Every line below from the one with "Consultant: No, it is predicted to lose heavily." through the one with "Client: Does p.Leu9Lys weaken binding?" should be retyped exactly, both ends included; no other lines and no pictures.

[Opening Data under study section]

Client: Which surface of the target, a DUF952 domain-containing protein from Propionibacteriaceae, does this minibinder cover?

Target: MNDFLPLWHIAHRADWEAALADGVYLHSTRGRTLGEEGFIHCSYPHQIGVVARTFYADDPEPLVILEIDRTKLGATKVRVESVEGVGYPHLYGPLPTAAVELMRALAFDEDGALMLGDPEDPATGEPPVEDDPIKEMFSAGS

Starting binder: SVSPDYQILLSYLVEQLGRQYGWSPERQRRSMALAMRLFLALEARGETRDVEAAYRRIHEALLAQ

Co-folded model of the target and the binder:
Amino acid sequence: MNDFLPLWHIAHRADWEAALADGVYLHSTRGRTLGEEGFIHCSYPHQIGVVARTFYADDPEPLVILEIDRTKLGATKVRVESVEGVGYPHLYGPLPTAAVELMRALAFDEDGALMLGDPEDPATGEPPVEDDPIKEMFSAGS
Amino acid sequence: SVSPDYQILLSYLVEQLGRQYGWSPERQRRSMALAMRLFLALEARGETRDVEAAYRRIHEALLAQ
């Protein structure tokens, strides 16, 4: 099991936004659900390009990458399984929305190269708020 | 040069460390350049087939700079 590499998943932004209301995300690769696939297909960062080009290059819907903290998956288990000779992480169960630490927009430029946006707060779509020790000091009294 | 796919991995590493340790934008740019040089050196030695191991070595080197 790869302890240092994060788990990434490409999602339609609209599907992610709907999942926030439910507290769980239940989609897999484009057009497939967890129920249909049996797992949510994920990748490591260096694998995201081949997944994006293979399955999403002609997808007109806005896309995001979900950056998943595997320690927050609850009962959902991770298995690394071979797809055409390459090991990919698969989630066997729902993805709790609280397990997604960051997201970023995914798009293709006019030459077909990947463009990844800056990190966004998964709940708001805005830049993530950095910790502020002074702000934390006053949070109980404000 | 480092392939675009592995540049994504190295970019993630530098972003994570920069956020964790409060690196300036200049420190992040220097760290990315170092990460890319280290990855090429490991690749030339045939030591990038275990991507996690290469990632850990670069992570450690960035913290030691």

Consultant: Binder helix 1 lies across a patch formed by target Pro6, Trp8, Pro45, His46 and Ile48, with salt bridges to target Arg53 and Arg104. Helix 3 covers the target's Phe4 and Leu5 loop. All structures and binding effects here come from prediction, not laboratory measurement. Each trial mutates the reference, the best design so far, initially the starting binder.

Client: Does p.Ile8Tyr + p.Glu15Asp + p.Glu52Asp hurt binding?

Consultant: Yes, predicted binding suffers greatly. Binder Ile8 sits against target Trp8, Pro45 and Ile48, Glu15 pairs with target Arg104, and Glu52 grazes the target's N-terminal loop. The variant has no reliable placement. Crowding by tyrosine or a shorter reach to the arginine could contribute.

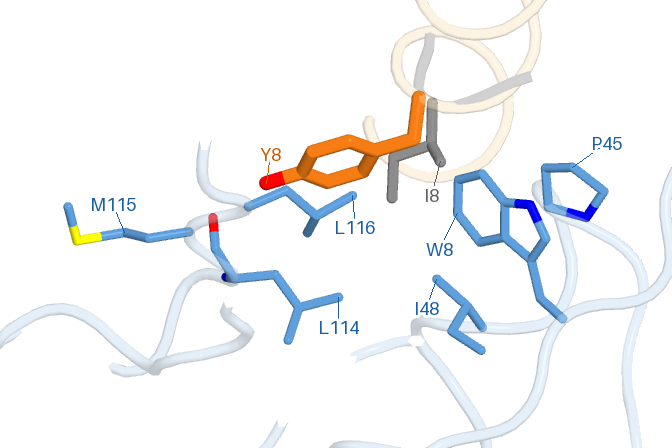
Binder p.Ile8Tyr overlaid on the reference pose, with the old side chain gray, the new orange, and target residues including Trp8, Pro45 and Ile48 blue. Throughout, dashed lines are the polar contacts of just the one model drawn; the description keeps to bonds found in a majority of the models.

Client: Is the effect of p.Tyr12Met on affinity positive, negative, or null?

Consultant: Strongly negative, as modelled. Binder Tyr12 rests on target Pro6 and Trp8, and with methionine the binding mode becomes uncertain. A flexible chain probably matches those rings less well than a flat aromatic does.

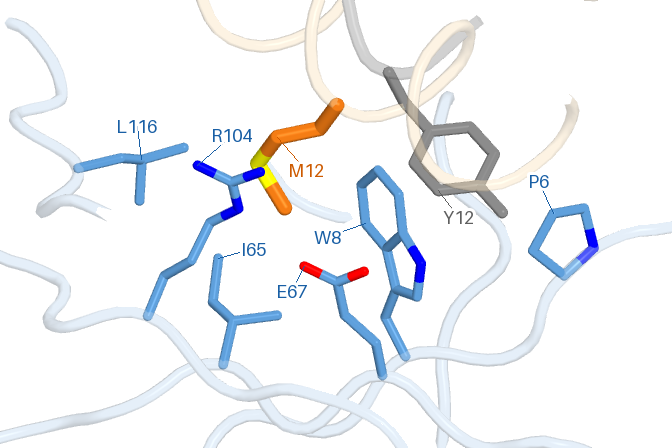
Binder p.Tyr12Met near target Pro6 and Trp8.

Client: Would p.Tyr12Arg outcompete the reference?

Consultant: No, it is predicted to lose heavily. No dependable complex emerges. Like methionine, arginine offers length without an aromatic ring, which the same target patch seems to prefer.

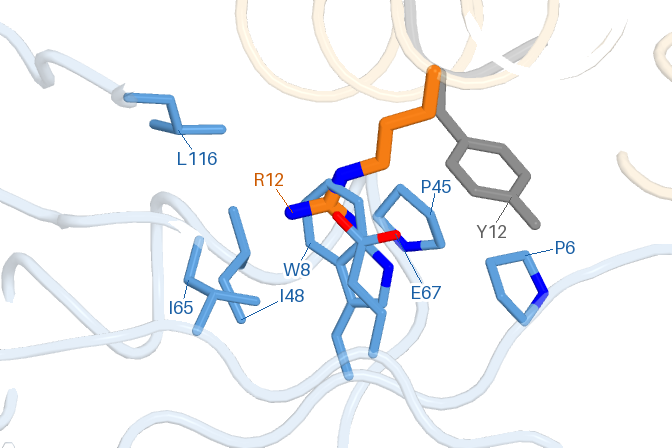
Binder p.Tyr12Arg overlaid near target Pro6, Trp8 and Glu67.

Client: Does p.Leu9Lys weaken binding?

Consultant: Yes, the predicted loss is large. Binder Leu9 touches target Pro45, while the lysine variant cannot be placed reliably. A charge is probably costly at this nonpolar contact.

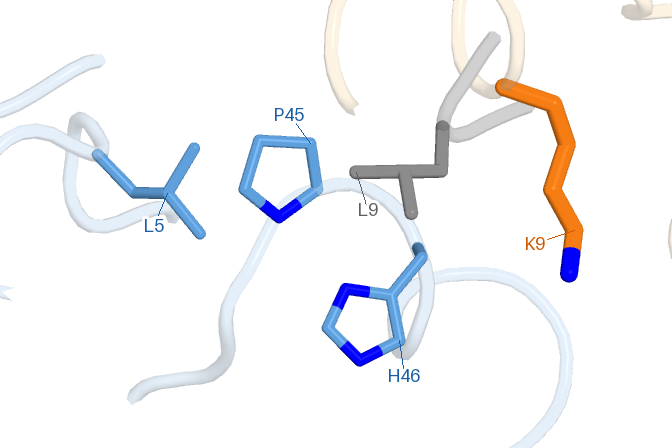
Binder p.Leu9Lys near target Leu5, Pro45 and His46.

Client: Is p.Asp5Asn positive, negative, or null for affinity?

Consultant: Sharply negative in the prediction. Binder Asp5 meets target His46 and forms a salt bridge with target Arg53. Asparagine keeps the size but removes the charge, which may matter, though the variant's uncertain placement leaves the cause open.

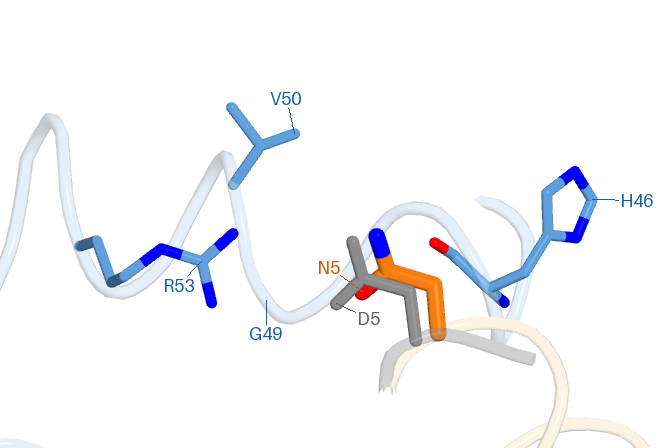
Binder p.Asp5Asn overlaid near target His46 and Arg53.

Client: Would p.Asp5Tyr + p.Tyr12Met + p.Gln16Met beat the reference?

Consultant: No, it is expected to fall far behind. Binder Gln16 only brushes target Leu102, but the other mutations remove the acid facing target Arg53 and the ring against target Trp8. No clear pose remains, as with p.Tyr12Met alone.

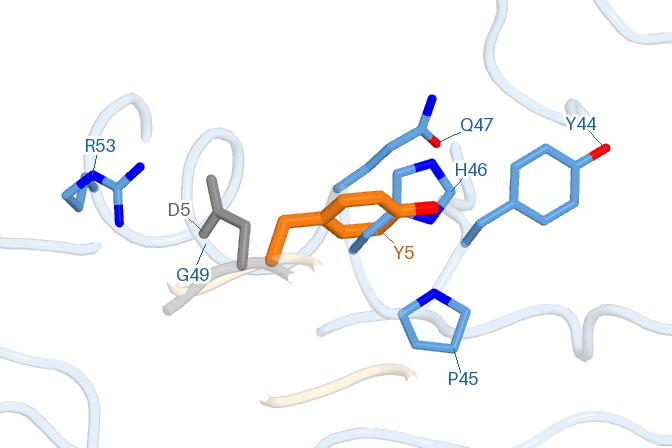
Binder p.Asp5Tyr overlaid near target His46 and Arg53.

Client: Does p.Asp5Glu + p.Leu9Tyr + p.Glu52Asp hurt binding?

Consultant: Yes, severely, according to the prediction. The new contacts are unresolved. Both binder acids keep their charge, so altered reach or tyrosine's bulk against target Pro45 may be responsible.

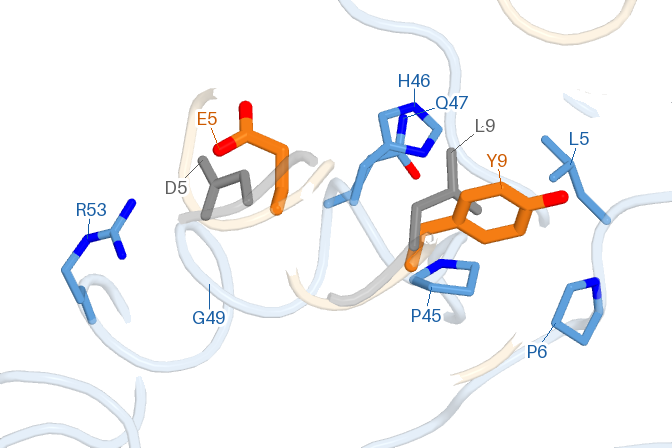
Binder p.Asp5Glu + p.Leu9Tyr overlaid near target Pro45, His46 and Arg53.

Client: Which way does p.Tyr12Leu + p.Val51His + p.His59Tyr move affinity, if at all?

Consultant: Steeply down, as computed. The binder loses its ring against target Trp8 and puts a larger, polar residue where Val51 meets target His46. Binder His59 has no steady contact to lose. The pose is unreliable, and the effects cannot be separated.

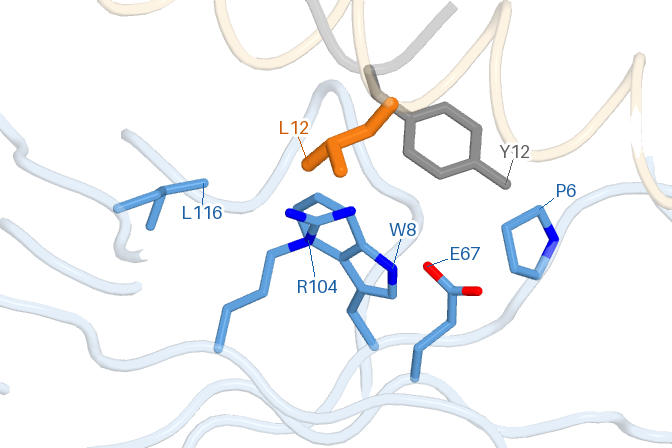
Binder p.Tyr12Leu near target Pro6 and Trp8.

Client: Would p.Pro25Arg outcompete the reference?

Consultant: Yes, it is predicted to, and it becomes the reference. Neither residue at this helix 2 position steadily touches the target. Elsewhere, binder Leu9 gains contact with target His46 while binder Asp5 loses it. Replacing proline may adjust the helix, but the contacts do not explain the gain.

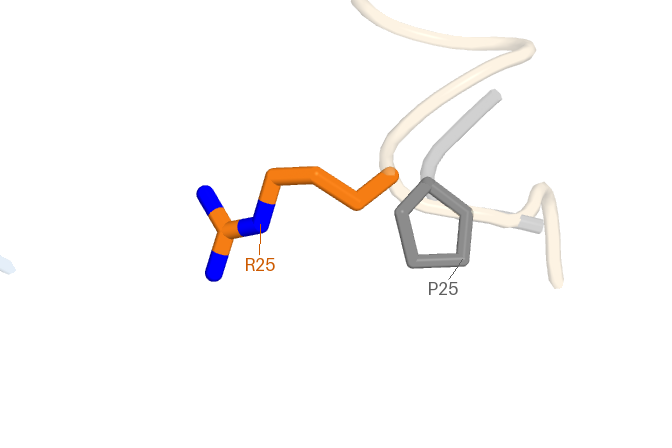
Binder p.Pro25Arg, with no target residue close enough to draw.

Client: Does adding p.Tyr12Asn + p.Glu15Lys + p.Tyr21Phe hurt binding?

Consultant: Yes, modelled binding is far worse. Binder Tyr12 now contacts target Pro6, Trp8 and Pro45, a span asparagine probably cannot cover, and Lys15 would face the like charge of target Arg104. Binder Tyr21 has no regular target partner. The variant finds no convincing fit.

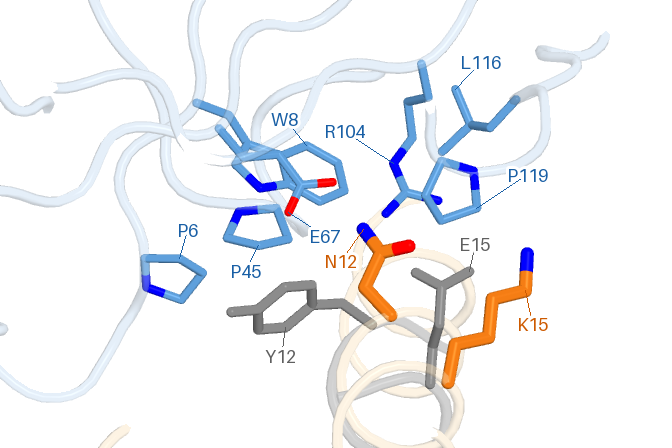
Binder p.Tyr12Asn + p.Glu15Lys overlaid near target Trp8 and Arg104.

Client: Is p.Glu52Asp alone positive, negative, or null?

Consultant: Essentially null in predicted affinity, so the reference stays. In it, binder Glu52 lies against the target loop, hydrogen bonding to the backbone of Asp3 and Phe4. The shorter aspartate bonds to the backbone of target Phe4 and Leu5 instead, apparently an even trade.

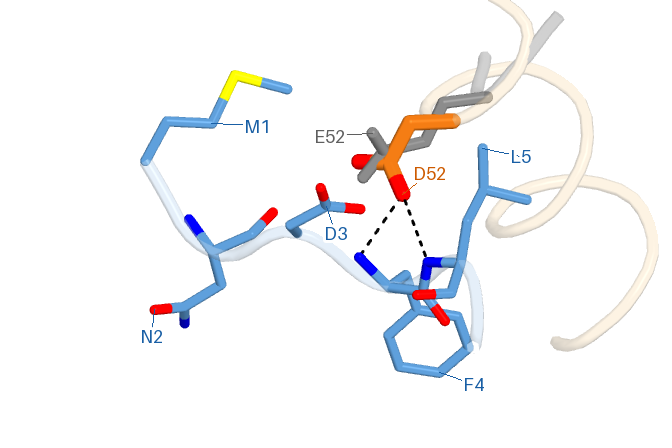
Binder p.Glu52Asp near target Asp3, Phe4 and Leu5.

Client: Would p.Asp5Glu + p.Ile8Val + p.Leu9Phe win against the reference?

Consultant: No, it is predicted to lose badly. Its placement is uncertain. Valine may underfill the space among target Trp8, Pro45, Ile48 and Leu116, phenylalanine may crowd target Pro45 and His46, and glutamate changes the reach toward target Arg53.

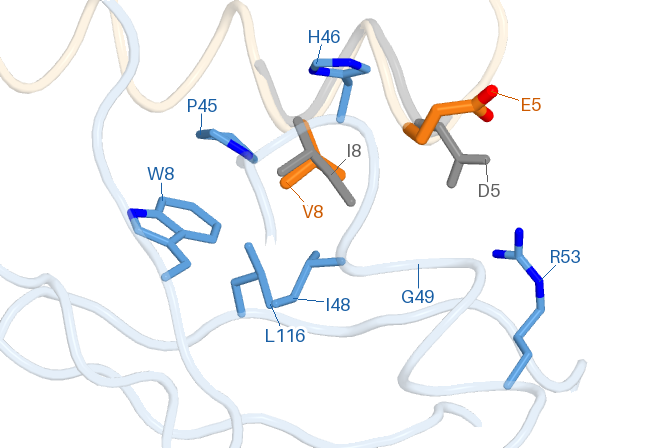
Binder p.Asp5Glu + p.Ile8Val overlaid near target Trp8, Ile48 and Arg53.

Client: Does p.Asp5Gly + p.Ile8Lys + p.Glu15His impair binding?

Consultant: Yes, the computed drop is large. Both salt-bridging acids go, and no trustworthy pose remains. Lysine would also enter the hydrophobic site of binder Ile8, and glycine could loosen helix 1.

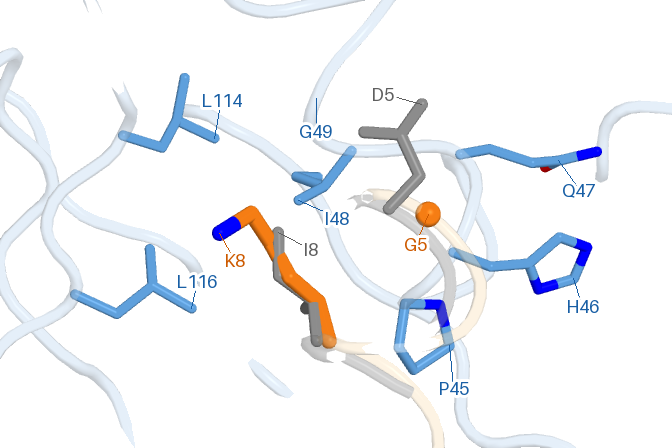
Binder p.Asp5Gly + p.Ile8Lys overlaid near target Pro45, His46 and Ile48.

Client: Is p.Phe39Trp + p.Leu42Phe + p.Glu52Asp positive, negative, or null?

[Closing Data under study section]

→ **Completed exercise**
Consultant: No, it is predicted to lose heavily. No dependable complex emerges. Like methionine, arginine offers length without an aromatic ring, which the same target patch seems to prefer.

Binder p.Tyr12Arg overlaid near target Pro6, Trp8 and Glu67.

Client: Does p.Leu9Lys weaken binding?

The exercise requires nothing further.